HOW TO COMPLETE THIS TASK — What is needed here is an exact repetition of the records below, beginning at the line that has "V31F and F53V" and stopping after the line that has "R58V beside target".

-- Opening Marker --

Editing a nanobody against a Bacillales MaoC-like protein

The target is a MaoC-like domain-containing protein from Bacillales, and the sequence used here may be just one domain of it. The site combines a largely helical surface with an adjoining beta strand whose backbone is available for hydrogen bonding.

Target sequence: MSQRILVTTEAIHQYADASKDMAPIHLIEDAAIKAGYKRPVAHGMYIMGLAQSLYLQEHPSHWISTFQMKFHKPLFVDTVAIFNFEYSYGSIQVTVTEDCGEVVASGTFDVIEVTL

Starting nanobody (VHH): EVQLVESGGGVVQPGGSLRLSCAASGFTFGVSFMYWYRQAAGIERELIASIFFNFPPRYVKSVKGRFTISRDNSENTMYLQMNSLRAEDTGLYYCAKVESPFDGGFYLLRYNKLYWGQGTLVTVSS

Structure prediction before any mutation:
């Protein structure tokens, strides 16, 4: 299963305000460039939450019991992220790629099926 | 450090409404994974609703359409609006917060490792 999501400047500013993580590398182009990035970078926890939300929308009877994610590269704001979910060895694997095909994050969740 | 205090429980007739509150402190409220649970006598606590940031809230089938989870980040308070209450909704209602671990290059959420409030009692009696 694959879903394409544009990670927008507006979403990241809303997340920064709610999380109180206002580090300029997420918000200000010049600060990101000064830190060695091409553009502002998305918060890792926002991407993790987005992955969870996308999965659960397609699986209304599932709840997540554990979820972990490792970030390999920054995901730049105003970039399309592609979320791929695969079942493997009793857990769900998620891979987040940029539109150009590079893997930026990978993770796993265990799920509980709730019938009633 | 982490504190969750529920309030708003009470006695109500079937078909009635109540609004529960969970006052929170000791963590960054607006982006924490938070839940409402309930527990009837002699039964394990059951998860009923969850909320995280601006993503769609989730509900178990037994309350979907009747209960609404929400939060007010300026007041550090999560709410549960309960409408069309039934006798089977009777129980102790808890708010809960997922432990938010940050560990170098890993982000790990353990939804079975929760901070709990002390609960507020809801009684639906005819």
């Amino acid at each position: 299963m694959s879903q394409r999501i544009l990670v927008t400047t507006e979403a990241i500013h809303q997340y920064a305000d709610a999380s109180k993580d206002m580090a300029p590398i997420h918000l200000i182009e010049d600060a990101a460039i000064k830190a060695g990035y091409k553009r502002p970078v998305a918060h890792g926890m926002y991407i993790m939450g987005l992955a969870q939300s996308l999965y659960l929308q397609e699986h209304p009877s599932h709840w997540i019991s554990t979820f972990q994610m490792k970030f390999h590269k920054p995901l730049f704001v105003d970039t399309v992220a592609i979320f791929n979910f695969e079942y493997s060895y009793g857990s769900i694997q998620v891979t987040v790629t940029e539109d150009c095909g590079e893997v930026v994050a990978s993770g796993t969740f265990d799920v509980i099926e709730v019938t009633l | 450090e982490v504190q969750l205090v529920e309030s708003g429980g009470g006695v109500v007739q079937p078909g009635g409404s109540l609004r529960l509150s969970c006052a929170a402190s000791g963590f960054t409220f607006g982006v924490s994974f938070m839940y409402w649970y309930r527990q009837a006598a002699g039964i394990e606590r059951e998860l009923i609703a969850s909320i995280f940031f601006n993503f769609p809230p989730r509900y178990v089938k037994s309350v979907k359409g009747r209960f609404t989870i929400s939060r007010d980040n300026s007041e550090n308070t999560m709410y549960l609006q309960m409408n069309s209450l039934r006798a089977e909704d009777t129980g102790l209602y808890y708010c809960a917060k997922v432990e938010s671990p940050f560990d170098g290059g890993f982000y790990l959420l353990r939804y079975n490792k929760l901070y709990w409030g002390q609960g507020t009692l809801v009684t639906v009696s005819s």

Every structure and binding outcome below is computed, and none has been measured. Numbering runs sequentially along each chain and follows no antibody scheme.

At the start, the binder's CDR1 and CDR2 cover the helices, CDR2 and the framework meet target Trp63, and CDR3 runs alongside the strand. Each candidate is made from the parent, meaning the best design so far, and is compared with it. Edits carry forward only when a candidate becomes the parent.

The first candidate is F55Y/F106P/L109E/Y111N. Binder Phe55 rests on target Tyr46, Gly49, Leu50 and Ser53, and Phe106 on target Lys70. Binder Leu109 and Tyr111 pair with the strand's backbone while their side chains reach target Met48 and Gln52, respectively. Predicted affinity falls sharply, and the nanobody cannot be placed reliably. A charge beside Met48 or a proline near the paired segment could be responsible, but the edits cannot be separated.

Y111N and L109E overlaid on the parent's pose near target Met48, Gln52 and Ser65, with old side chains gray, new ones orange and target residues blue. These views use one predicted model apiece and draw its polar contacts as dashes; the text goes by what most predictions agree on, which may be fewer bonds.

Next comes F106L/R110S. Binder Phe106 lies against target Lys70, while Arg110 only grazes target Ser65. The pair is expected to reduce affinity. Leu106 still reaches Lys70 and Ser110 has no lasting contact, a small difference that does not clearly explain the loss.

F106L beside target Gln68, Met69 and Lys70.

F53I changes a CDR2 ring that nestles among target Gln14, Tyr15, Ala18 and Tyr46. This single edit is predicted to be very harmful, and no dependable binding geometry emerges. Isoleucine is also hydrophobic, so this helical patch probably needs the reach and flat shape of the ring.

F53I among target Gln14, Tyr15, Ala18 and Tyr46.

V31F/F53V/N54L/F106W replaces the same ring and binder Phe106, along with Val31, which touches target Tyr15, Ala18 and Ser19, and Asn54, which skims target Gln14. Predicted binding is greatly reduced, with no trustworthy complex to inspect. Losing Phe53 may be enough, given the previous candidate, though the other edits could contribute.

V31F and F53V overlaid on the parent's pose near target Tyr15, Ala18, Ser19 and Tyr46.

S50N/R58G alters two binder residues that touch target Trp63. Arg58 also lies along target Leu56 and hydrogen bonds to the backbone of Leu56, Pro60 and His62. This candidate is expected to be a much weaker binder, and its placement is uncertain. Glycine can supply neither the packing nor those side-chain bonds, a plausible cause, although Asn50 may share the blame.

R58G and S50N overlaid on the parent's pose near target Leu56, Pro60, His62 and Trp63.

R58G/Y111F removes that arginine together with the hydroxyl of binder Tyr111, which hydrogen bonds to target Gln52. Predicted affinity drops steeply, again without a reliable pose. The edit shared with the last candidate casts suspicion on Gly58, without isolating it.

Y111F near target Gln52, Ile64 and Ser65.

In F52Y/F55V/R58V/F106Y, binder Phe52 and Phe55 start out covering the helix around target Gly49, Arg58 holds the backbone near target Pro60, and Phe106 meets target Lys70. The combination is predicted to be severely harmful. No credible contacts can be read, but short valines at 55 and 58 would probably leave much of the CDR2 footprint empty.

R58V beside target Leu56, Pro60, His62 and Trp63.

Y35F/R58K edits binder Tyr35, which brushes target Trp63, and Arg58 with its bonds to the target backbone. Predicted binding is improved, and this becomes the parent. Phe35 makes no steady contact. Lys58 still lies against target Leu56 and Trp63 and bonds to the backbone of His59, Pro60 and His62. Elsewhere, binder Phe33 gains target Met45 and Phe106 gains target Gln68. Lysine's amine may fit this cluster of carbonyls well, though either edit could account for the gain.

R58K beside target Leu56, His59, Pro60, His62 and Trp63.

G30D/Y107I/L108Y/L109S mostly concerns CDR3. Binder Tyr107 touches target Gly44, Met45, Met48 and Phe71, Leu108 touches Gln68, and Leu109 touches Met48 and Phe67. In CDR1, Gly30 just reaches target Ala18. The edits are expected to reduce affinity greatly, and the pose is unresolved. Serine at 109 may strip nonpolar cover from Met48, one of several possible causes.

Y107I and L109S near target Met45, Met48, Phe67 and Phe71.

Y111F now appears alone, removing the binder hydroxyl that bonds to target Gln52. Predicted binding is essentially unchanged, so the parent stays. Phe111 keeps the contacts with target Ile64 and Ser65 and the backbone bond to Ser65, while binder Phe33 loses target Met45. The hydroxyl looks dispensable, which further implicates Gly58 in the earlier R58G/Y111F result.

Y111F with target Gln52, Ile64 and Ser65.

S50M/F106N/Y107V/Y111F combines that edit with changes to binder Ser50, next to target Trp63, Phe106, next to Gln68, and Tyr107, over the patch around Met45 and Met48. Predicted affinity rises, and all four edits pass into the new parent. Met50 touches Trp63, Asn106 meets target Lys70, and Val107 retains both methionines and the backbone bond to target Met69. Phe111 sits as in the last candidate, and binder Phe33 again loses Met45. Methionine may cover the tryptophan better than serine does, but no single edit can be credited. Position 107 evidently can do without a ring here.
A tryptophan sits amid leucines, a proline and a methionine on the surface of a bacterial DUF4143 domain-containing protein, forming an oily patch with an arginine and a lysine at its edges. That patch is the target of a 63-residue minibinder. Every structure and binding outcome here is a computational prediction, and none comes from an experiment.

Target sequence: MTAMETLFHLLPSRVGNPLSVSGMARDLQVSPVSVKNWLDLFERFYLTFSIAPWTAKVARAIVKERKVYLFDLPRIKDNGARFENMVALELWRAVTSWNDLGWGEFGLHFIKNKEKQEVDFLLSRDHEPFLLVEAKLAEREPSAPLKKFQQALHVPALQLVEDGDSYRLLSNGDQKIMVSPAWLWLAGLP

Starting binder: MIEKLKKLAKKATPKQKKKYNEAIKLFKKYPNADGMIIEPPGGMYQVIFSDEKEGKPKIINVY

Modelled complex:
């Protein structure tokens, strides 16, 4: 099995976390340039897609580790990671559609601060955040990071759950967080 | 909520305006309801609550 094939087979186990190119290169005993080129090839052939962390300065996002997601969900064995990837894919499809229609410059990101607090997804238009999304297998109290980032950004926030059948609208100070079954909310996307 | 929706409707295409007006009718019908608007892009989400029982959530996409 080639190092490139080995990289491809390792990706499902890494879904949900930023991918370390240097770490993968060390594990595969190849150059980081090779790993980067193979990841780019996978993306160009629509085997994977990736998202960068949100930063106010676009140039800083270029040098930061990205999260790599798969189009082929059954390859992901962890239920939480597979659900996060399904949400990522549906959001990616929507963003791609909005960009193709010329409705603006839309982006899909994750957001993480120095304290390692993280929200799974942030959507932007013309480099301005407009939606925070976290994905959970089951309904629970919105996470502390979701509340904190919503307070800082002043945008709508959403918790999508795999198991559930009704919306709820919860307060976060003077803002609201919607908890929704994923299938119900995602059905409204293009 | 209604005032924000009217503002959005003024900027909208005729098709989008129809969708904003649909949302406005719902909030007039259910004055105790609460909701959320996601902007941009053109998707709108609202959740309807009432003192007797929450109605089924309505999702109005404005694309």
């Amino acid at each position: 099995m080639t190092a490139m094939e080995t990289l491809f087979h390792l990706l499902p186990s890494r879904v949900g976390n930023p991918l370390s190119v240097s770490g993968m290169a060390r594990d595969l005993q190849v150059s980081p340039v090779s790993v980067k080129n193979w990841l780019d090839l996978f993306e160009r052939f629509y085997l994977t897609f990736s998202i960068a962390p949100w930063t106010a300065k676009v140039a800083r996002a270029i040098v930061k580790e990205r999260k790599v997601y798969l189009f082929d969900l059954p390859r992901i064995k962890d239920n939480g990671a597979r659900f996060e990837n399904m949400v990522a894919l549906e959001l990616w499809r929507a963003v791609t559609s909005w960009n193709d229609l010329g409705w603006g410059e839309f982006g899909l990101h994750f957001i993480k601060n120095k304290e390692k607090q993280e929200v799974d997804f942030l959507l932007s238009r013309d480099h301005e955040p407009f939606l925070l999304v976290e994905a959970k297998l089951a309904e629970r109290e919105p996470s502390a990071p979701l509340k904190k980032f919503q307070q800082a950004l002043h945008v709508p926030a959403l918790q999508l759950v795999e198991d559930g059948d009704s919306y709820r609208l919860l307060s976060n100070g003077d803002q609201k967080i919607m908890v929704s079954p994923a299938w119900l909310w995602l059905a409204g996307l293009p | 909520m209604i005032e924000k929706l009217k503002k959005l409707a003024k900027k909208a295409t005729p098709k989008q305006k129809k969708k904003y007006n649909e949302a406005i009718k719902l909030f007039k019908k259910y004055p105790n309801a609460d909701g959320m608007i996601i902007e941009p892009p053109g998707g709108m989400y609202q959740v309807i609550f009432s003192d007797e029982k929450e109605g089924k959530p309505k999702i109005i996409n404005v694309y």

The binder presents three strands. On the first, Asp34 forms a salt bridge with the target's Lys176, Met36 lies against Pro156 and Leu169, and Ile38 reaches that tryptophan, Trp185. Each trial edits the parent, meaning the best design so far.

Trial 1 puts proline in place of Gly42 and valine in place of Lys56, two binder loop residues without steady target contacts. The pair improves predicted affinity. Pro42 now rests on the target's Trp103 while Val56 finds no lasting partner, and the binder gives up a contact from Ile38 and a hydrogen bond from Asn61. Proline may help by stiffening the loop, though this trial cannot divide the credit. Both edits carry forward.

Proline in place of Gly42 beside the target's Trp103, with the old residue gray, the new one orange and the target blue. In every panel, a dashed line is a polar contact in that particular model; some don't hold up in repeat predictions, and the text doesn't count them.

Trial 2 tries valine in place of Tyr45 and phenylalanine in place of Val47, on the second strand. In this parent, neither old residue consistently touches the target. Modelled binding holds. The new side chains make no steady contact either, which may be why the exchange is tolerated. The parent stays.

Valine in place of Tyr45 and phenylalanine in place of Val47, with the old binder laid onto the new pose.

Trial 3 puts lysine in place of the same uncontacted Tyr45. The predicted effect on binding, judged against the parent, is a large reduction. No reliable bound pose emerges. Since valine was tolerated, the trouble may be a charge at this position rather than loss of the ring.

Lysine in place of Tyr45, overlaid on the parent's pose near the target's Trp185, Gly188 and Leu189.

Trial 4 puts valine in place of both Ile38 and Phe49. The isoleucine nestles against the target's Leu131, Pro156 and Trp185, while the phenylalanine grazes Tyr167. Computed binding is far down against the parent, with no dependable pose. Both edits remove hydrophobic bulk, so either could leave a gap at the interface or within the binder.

-- Closing Marker --

YOUR RESPONSE —
V31F and F53V overlaid on the parent's pose near target Tyr15, Ala18, Ser19 and Tyr46.

S50N/R58G alters two binder residues that touch target Trp63. Arg58 also lies along target Leu56 and hydrogen bonds to the backbone of Leu56, Pro60 and His62. This candidate is expected to be a much weaker binder, and its placement is uncertain. Glycine can supply neither the packing nor those side-chain bonds, a plausible cause, although Asn50 may share the blame.

R58G and S50N overlaid on the parent's pose near target Leu56, Pro60, His62 and Trp63.

R58G/Y111F removes that arginine together with the hydroxyl of binder Tyr111, which hydrogen bonds to target Gln52. Predicted affinity drops steeply, again without a reliable pose. The edit shared with the last candidate casts suspicion on Gly58, without isolating it.

Y111F near target Gln52, Ile64 and Ser65.

In F52Y/F55V/R58V/F106Y, binder Phe52 and Phe55 start out covering the helix around target Gly49, Arg58 holds the backbone near target Pro60, and Phe106 meets target Lys70. The combination is predicted to be severely harmful. No credible contacts can be read, but short valines at 55 and 58 would probably leave much of the CDR2 footprint empty.

R58V beside target Leu56, Pro60, His62 and Trp63.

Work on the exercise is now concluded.